Sight or Hearing? Pick One
“Would you rather lose your sight or hearing?” is how it would start. It was usually late at night, in someone’s dorm room, when we should have been working on a paper or trying to figure out the meaning of some poem. Instead, we were having what we thought were deep philosophical discussions about the hypothetical loss of 1 or 2 of our senses. We were 18 or 19. Some of us wore glasses. We were young and healthy. None of us had faced the reality of such a loss.
My hearing loss bothers me the most
“How’s your vision?” a friend asked at lunch yesterday. I heard her concern but also flashed back to those teenage years. She knew about my journey with macular degeneration, and I knew about her total loss of hearing in one ear from Meniere's disease. Could we have imagined this discussion 50 years ago?
“Wait a minute while I adjust my hearing aids to the ‘restaurant’ setting. It’s noisy in here,” I said. Yes, my hearing aids allow me to filter out the background chatter in a noisy restaurant. Just like the flashlight app makes it possible to read the menu. “Actually, it is my hearing loss that bothers me most,” I told her.
She looked puzzled. I think she expected a different response when I said, “Even with these hearing aids, it isn’t always easy to hear what people are saying. I don’t need anyone else to read or watch television.” She smiled when I added, “Unless you count whoever did the close captioning.”
At that moment, I realized that hearing involves someone or something else like a whistling tea kettle and functioning hearing aids.
Having hearing that is stable, but not quite normal
Many people assume that just because you are “old,” you will lose vision or hearing. My experience was that my hearing loss began at about age 30. My then-husband and I were outside the house working in the garden. He turned to me in exasperation: “Are you going to get the phone?” (Some of us remember the days before cell phones when you had to go to the phone, not carry it with you.)
My response: “What phone?” What he heard, I did not.
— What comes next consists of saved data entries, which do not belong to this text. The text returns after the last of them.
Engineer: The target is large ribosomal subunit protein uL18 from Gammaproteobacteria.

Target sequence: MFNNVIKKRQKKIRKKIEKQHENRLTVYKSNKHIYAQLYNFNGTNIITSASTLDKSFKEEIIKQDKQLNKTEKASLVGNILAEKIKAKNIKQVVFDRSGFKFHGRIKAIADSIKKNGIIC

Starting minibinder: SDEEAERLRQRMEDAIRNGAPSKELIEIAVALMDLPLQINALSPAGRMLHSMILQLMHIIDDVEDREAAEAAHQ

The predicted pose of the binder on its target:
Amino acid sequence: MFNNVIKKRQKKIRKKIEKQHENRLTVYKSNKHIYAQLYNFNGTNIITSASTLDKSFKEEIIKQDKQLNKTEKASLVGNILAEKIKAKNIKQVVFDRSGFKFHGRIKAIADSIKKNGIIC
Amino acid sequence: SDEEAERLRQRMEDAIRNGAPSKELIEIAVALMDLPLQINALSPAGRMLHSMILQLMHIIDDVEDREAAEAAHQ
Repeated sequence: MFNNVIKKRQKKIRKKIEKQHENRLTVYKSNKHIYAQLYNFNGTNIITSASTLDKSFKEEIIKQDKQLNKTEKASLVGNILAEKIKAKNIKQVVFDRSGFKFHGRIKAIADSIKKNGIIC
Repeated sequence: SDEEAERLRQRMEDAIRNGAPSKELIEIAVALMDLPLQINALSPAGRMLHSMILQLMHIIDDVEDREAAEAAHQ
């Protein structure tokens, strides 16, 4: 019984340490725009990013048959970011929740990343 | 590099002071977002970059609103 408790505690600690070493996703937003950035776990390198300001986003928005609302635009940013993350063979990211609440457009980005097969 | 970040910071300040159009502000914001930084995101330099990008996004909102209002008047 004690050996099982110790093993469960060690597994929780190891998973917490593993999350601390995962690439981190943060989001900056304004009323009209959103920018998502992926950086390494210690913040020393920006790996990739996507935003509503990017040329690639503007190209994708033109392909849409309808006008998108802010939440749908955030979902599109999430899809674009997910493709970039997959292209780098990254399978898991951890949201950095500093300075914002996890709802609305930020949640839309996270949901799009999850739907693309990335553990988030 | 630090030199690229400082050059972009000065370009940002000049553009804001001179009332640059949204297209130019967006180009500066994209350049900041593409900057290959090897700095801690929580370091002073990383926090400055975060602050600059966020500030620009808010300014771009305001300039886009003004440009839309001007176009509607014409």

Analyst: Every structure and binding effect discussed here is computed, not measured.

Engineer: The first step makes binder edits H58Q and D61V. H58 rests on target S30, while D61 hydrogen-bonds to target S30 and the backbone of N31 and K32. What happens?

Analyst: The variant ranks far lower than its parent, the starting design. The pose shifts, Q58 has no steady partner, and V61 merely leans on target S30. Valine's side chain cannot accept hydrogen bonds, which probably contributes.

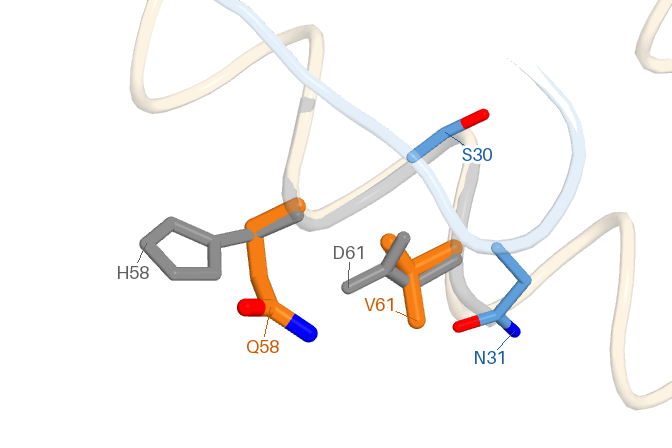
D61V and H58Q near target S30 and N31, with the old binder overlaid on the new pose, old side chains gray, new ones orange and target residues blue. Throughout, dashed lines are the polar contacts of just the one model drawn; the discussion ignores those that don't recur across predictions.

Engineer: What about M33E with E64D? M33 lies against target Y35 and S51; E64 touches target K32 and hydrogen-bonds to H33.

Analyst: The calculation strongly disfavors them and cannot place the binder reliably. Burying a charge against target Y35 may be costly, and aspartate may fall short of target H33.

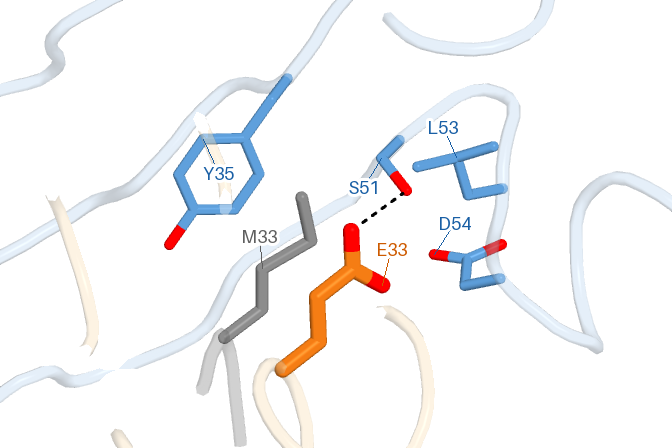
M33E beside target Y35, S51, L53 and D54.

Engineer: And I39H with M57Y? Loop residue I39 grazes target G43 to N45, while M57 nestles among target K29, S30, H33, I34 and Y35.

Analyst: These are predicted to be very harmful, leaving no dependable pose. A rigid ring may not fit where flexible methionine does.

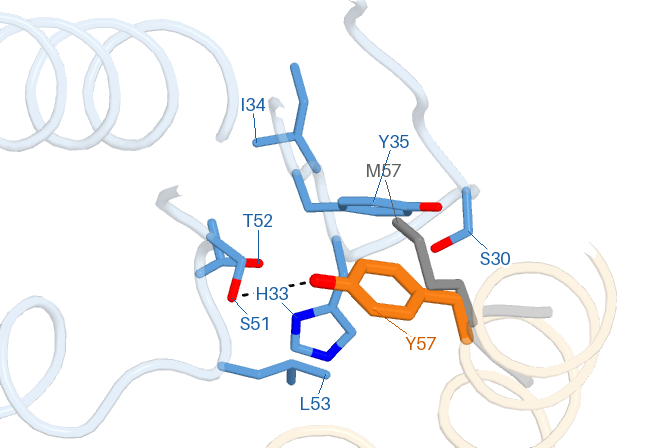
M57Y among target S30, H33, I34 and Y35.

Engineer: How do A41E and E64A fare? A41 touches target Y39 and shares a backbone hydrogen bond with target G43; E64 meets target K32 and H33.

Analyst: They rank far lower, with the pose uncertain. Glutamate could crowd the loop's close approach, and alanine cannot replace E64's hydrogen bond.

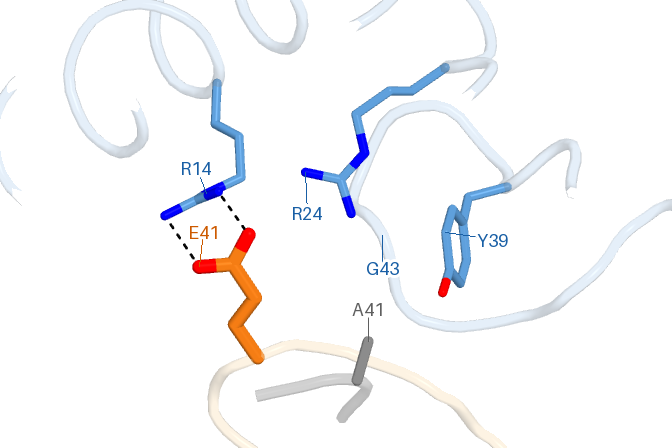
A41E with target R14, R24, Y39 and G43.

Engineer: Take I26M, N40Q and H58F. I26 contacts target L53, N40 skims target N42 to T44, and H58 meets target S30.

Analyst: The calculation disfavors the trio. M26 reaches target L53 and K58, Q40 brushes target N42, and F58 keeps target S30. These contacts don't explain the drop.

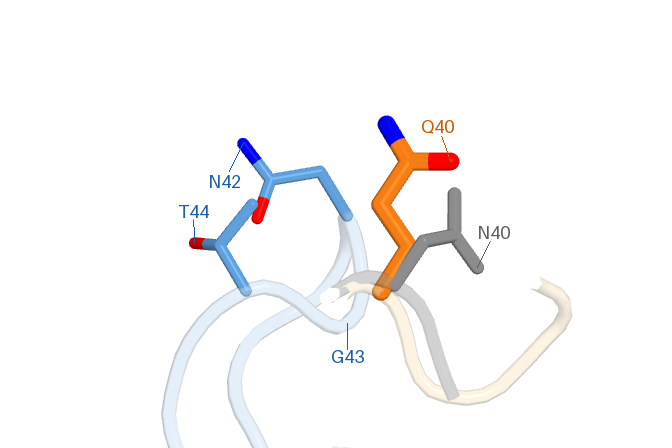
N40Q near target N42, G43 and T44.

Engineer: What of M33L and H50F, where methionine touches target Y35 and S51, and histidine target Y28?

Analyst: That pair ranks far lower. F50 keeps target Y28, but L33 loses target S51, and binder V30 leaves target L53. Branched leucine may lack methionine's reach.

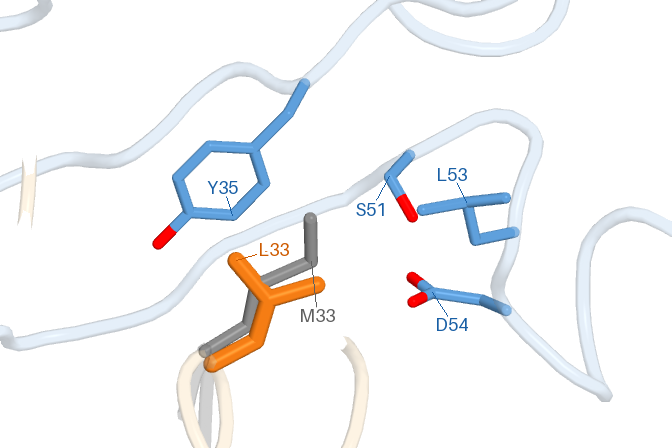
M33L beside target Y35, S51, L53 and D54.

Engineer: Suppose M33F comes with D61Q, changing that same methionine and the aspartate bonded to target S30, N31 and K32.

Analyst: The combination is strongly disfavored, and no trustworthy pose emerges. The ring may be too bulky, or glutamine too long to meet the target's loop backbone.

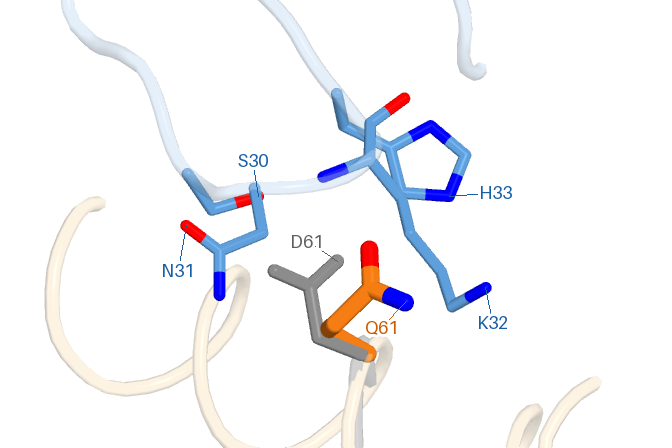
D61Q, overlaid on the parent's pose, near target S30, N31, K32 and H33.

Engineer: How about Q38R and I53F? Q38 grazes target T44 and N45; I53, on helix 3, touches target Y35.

It took 5 years before I needed an aid, another 20 before I moved to 2. Today, creeping toward 80, my hearing is stable, but 40 percent of what is “normal.”
Many of us lose both vision and hearing
One of my best friends, same age, has perfect hearing. Others use aids. I know no one who doesn’t wear glasses or contacts.
My vision is stable after almost 3 years post-diagnosis. Part of that I attribute to regular intravitreal injections. Genetics must play some role. I try to do all those things doctors tell us to do to protect our vision: sunglasses, a big hat, those vitamins, a healthy diet, and no smoking. None of those can hurt.
The irony of life is that for many of us, it is vision and hearing. We lose both in some measure. We never thought of that possibility sitting around the dorm.
Consistently inconsistent
My husband considers me a paradox, both a Pollyanna and a Doomsayer, finding the good in my current situation. At the same time, I bemoan my dependence on hearing aids and the insistence of the National Geographic magazine to use tiny white type on dark photographs.
Perhaps I am consistently inconsistent. It depends on the day and even the hour. When the hearing aids are working and I can read my e-book or listen to a podcast, I can say, “Life is pretty good.” When I can’t find a battery or my eyes are tired from too many hours before a screen, I whine.
How about you? Where do you find yourself on the Pollyanna-Doomsayer scale?